Der Herr: Auch diese schönen Lippen öffnen sich? O holdselige Nacht, die es mich vernehmen läßt, von welch vollem und doch zartem Klang die Worte sind, die aus dem Granatapfelfleische dieses Mundes kommen. Zwar, Signora, bin ich kein Dottore, aber gelehrig will ich den Lehren lauschen, die Ihr, hoffe ich, so gnädig sein werdet, mir zu geben.

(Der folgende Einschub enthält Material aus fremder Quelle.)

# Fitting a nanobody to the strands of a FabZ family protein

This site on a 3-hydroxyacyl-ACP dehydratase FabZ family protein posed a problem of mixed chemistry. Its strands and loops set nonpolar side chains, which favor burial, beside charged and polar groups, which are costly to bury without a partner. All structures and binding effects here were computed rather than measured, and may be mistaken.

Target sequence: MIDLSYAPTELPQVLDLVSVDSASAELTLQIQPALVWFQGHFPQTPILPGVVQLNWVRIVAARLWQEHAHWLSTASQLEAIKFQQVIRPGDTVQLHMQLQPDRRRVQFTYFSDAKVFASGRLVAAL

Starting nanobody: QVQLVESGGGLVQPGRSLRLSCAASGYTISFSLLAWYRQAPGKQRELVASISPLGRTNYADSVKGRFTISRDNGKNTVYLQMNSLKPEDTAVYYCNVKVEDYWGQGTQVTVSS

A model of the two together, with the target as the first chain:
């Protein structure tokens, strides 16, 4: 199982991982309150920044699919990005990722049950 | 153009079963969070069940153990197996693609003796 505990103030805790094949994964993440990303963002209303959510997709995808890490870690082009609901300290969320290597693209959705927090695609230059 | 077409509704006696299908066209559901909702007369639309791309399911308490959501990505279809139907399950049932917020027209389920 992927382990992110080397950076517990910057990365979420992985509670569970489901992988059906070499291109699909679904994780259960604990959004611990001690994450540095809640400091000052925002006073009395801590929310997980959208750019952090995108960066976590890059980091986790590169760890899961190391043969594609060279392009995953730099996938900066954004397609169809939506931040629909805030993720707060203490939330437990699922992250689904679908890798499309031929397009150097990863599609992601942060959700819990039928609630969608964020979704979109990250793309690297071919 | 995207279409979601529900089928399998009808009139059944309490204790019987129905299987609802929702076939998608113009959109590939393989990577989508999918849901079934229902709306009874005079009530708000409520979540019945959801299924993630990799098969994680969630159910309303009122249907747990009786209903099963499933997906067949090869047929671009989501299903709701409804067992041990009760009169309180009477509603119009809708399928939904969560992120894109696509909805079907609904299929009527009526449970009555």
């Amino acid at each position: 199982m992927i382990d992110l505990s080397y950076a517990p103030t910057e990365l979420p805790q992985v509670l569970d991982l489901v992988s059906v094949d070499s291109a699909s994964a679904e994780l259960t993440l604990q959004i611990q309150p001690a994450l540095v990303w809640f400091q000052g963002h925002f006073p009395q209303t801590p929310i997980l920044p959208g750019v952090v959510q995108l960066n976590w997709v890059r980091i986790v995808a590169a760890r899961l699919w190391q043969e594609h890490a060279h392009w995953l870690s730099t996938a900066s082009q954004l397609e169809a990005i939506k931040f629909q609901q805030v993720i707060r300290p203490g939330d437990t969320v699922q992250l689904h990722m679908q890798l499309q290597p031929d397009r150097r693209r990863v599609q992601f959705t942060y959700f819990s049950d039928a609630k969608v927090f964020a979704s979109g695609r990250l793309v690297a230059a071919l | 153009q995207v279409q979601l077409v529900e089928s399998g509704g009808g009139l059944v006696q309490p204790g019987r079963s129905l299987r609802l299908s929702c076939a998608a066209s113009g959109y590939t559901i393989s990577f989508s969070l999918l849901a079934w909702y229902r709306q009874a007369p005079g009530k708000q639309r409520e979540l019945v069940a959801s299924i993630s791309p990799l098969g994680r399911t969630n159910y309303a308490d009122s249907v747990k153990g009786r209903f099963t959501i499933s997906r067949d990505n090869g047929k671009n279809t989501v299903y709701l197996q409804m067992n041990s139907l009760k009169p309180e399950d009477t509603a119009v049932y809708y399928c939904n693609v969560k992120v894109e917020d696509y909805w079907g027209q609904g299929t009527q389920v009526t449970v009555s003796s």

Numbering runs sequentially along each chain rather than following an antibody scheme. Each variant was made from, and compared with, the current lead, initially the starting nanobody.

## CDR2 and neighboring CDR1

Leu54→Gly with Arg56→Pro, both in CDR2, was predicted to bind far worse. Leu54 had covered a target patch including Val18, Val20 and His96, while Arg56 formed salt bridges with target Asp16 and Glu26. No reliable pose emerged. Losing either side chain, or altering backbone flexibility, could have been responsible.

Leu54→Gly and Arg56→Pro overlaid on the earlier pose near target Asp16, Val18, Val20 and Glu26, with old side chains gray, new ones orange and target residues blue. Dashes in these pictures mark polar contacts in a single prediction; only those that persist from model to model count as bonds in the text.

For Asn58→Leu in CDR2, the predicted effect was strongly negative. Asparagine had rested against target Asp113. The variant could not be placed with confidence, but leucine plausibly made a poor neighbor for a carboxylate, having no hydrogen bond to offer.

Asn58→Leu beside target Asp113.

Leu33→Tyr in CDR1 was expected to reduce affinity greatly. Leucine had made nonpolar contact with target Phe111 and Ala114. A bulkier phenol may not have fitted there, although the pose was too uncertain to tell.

Die junge schöne Venezianerin: Wie, Signor, Ihr seid kein Dottore? Ist nicht jeder Deutsche ein Dottore? O! Hahaha! Ich muß noch lachen, denke ich an den Deutschen, der einmal zu mir kam in mein Kasino, es war im allerschönsten Mai und ich so jung, daß ich im Frühling mein Blut noch rauschen hörte, und der Deutsche kam mit seinem viereckigen Barte, seiner geraden Nase, seinen großen blauen Augen, stark wie ein schöner Fuchshengst, unter den Achseln riechend nach Mann und Kraft und Gesundheit, Hände, so groß wie ein Blatt der Musa, aber schön, fest und warm, und einen
Otto Julius Bierbaum: Die Haare der heiligen Fringilla. München: Albert Langen, 1904, Seite 79. Digitale Volltext-Ausgabe bei Wikisource, URL: https://de.wikisource.org/w/index.php?title=Seite:Die_Haare_der_heiligen_Fringilla.djvu/079&oldid=- (Version vom 31.7.2018)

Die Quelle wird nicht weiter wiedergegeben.